TCS, which on Wednesday announced the acquisition of Australian firm TCSM, said its $90 million deal, the largest single contract to come out of Australia for an Indian IT company, would cover seven years and involve an addition of 220 employees to its Chennai operations. Its deal is to provide a range of IT applications, transformation and maintenance services.
TCS said in a statement that it will provide support and maintenance to Qantas' internal IT systems and external-facing applications such as e-ticketing.
Also, TCS will assume full responsibility for more than 75 per cent of Qantas' application, service and transformation programme. Other services include integrated IT and back-office services for the airline.
S Ramadorai, TCS's Managing Director told Hindustan Times, said Qantas would be transformed by his company's intervention.
"We believe technology has a strong role to play in enabling the travel and hospitality sector companies to retain customers and build new business models," he said.
Hyderabad-based Satyam, whose deal is worth $45 million, won another part of the Qantas deal, which came on top of another contract with the airline announced last August, involving the e-business suite made by Oracle.
Satyam has specialists who install, implement and support software made by companies such as Oracle.
"This partnership calls for Satyam to further enhance Qantas's operational efficiency and with our experience,...we look forward to expanding this relationship for any IT application development project in the future with Qantas," said Virender Aggarwal, Satyam's senior vice-president for Asia-Pacific.
TCS has about 40 clients in the travel and hospitality sector and works with many global aviation clients.
In the last six months, global aviation majors have been stepping up outsourcing to Indian companies.

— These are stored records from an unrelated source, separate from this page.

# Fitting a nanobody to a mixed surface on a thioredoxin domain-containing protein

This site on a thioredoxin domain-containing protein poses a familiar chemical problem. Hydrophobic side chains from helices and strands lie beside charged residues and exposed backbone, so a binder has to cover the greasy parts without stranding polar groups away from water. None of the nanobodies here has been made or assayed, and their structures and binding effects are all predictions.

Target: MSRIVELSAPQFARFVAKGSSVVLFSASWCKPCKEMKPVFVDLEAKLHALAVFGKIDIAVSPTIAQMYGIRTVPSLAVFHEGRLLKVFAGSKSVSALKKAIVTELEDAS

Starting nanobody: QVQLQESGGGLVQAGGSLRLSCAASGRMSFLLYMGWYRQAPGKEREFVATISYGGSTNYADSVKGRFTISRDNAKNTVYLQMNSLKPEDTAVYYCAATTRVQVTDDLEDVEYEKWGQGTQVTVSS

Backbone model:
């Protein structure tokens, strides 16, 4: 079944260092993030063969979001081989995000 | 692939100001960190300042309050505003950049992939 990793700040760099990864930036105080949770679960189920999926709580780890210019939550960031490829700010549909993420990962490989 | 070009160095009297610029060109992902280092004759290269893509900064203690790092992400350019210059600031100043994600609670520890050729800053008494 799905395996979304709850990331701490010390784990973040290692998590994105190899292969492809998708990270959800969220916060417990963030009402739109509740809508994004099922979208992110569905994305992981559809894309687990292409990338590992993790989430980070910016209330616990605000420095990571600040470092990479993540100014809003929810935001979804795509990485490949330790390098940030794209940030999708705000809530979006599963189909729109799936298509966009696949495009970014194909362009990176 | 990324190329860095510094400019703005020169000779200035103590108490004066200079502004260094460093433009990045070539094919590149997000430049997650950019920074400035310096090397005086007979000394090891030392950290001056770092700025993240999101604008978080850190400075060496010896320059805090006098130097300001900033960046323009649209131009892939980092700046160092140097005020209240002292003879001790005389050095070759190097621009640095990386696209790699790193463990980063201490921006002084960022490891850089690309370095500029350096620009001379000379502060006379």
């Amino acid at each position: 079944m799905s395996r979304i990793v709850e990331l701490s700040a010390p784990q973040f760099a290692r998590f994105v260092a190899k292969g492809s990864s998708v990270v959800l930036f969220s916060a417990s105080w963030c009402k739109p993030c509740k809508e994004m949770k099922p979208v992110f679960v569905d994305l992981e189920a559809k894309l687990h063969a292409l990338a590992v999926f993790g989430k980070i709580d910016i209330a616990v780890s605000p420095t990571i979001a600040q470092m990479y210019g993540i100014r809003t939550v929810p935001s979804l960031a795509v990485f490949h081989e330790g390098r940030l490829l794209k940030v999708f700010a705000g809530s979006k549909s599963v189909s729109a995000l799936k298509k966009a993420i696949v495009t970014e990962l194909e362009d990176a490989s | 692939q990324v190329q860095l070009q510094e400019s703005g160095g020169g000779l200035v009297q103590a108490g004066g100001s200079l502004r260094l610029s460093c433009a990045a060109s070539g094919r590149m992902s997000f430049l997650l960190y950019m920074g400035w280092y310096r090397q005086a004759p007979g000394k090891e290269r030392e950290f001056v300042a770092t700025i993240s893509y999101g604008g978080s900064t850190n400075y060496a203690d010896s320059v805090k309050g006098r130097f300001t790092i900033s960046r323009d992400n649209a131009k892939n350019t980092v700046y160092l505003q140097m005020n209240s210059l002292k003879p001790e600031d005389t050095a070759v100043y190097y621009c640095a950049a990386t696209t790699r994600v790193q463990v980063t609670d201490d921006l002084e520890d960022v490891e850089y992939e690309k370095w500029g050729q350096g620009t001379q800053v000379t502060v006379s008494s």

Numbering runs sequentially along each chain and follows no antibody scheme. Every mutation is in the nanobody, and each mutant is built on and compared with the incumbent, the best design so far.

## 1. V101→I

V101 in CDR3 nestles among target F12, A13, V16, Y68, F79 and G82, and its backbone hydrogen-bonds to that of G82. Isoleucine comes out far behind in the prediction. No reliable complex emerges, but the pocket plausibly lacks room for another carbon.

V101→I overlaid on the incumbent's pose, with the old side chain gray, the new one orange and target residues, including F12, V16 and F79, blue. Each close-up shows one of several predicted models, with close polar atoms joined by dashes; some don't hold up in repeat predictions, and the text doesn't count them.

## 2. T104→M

Worldwide, the rise of the Internet and the convenience and flexibility that it provides for customers and partners through a host of facilities including computer networks, mobile phones and sophisticated software is driving demand for business transformation.
India, apart from being a centre to develop and maintain software and customised applications suited for each airline, is also a business process outsourcing (BPO) destination which can provide ticketing agents and other back-office staff.
WNS Holdings, spun off from a captive unit of British Airways, is a key independent player in the field specialising in the travel industry. It recently had a successful initial public offer of shares on the New York Stock Exchange.
In March this year, Pune-based Kale Consultancy bagged two contracts each from British Midland Airways, UK’s second largest carrier, for the implementation of revenue accounting solutions. and one from Air Mauritius.